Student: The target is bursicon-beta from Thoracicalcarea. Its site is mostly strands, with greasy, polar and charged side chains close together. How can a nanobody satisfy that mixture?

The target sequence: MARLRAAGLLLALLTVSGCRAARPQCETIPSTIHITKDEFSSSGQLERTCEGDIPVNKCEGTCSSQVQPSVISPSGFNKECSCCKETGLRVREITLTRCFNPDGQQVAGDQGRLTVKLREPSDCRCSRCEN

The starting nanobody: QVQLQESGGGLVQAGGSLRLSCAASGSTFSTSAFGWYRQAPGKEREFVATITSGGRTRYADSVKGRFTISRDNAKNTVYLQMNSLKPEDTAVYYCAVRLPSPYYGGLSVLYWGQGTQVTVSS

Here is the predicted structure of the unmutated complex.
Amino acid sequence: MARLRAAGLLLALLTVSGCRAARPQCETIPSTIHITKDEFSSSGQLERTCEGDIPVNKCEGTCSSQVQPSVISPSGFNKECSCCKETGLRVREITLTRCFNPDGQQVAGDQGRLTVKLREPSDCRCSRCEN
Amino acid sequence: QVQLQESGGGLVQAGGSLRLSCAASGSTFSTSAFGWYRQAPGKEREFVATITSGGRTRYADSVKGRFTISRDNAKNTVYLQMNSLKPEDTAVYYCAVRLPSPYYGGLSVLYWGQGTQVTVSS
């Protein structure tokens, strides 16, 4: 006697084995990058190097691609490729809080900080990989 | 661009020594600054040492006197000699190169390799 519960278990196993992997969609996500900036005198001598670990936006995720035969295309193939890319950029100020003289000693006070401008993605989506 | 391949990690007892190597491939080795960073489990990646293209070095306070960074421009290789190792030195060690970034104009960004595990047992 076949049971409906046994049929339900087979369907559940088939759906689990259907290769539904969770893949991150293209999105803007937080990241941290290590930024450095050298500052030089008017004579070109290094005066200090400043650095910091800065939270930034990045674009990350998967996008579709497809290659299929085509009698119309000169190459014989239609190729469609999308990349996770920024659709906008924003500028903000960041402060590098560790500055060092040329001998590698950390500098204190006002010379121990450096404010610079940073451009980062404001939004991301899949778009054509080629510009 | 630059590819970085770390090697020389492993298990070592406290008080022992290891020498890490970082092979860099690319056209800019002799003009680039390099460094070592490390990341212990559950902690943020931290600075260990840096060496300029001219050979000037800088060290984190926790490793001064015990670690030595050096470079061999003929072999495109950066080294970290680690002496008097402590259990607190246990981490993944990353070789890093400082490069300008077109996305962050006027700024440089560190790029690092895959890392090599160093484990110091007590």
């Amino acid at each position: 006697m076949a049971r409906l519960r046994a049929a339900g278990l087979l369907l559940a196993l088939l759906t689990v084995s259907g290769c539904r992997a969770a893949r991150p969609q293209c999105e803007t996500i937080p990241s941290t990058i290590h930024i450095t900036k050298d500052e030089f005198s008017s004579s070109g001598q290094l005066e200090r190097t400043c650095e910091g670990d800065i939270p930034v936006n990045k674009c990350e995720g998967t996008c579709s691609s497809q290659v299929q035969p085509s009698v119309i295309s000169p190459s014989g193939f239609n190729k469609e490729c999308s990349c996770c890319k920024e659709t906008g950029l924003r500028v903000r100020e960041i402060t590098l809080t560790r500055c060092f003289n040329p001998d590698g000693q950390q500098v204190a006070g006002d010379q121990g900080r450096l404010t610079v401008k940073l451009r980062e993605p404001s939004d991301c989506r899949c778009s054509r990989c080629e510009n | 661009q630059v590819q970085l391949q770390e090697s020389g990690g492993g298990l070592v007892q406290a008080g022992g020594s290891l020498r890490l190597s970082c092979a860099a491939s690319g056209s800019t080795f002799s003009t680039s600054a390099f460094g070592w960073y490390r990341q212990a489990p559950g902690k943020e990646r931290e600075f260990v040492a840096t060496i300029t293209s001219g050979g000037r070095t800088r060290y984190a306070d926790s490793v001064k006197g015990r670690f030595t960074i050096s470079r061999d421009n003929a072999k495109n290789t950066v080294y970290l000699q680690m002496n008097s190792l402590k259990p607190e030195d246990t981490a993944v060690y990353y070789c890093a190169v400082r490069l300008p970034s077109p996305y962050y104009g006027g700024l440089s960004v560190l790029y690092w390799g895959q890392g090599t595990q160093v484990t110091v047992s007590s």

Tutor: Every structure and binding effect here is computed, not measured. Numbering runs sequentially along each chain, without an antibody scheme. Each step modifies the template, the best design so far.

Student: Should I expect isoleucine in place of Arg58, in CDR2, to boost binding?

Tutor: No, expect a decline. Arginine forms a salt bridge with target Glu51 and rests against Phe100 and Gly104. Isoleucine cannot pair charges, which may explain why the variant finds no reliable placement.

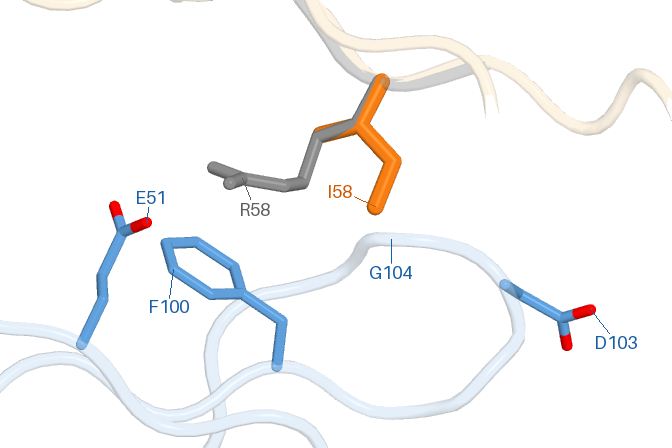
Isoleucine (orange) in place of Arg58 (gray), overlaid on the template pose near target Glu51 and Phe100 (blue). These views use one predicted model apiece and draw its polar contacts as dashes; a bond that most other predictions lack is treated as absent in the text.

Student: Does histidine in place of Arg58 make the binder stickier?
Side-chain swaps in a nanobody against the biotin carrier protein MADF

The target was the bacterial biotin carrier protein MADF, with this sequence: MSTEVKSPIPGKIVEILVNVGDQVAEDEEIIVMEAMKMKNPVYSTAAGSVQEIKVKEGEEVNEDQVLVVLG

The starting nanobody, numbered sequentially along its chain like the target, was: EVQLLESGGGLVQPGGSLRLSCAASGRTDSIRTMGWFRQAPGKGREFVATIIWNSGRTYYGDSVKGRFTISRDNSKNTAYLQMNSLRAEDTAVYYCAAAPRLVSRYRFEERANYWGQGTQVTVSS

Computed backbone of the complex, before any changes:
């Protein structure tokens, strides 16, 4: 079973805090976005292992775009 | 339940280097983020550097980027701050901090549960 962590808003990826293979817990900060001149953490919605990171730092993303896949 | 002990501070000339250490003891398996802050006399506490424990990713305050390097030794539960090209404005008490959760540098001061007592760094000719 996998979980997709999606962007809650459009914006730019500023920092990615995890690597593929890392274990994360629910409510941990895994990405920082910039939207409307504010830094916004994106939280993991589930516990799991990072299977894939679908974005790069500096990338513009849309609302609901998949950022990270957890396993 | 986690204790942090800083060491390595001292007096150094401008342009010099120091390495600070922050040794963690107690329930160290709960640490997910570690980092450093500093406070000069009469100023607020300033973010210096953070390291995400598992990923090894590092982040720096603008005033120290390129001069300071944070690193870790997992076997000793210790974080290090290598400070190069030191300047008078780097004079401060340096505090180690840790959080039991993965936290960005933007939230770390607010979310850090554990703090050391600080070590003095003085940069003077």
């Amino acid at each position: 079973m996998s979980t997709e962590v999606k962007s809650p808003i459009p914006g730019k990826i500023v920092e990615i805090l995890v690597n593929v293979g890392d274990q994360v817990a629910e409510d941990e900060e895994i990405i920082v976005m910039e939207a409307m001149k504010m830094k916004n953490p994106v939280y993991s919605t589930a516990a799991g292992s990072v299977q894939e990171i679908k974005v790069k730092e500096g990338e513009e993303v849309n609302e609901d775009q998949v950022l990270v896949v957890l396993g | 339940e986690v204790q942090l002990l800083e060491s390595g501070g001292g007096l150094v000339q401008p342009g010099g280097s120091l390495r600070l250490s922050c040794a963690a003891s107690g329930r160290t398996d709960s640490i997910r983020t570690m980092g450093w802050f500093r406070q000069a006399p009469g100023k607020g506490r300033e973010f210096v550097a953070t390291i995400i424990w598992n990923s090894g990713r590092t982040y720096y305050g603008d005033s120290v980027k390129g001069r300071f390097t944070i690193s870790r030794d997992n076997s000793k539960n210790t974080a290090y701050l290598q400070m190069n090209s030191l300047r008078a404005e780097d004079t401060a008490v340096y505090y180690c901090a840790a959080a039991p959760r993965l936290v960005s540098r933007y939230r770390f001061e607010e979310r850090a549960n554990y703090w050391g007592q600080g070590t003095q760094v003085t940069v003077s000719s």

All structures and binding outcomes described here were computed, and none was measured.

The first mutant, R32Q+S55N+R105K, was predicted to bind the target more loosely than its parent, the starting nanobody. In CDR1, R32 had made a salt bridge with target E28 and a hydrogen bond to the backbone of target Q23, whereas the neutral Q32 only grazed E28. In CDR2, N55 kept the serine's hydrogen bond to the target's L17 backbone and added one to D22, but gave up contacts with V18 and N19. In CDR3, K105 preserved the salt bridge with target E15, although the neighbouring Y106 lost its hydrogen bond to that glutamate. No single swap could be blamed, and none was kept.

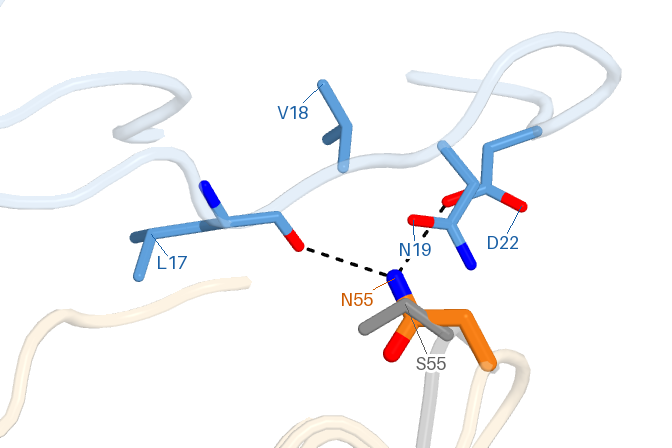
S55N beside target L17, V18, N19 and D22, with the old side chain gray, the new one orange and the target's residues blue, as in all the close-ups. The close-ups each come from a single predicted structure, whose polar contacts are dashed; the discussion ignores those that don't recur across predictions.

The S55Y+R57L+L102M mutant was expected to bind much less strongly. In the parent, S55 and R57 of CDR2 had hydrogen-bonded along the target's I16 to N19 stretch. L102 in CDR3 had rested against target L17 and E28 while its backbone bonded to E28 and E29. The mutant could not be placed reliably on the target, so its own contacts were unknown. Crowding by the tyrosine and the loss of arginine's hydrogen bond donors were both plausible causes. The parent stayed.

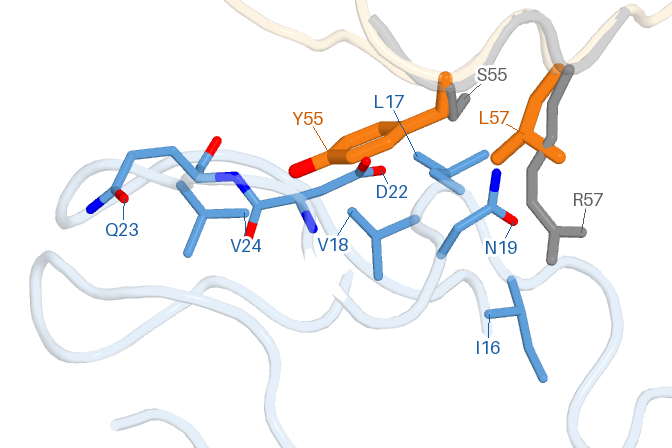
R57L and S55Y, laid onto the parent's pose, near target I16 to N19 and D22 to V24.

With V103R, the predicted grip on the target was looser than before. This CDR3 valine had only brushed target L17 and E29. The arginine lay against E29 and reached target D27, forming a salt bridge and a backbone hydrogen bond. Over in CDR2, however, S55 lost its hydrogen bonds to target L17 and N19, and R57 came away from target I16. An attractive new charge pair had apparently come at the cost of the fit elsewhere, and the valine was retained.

****************

Exercise objective → Filter the listing down to the lines holding the word "QVQLQESGGGLVQAGGSLRLSCAASGSTFSTSAFGWYRQAPGKEREFVATITSGGRTRYADSVKGRFTISRDNAKNTVYLQMNSLKPEDTAVYYCAVRLPSPYYGGLSVLYWGQGTQVTVSS", and return those.

Completed exercise →
The starting nanobody: QVQLQESGGGLVQAGGSLRLSCAASGSTFSTSAFGWYRQAPGKEREFVATITSGGRTRYADSVKGRFTISRDNAKNTVYLQMNSLKPEDTAVYYCAVRLPSPYYGGLSVLYWGQGTQVTVSS
Amino acid sequence: QVQLQESGGGLVQAGGSLRLSCAASGSTFSTSAFGWYRQAPGKEREFVATITSGGRTRYADSVKGRFTISRDNAKNTVYLQMNSLKPEDTAVYYCAVRLPSPYYGGLSVLYWGQGTQVTVSS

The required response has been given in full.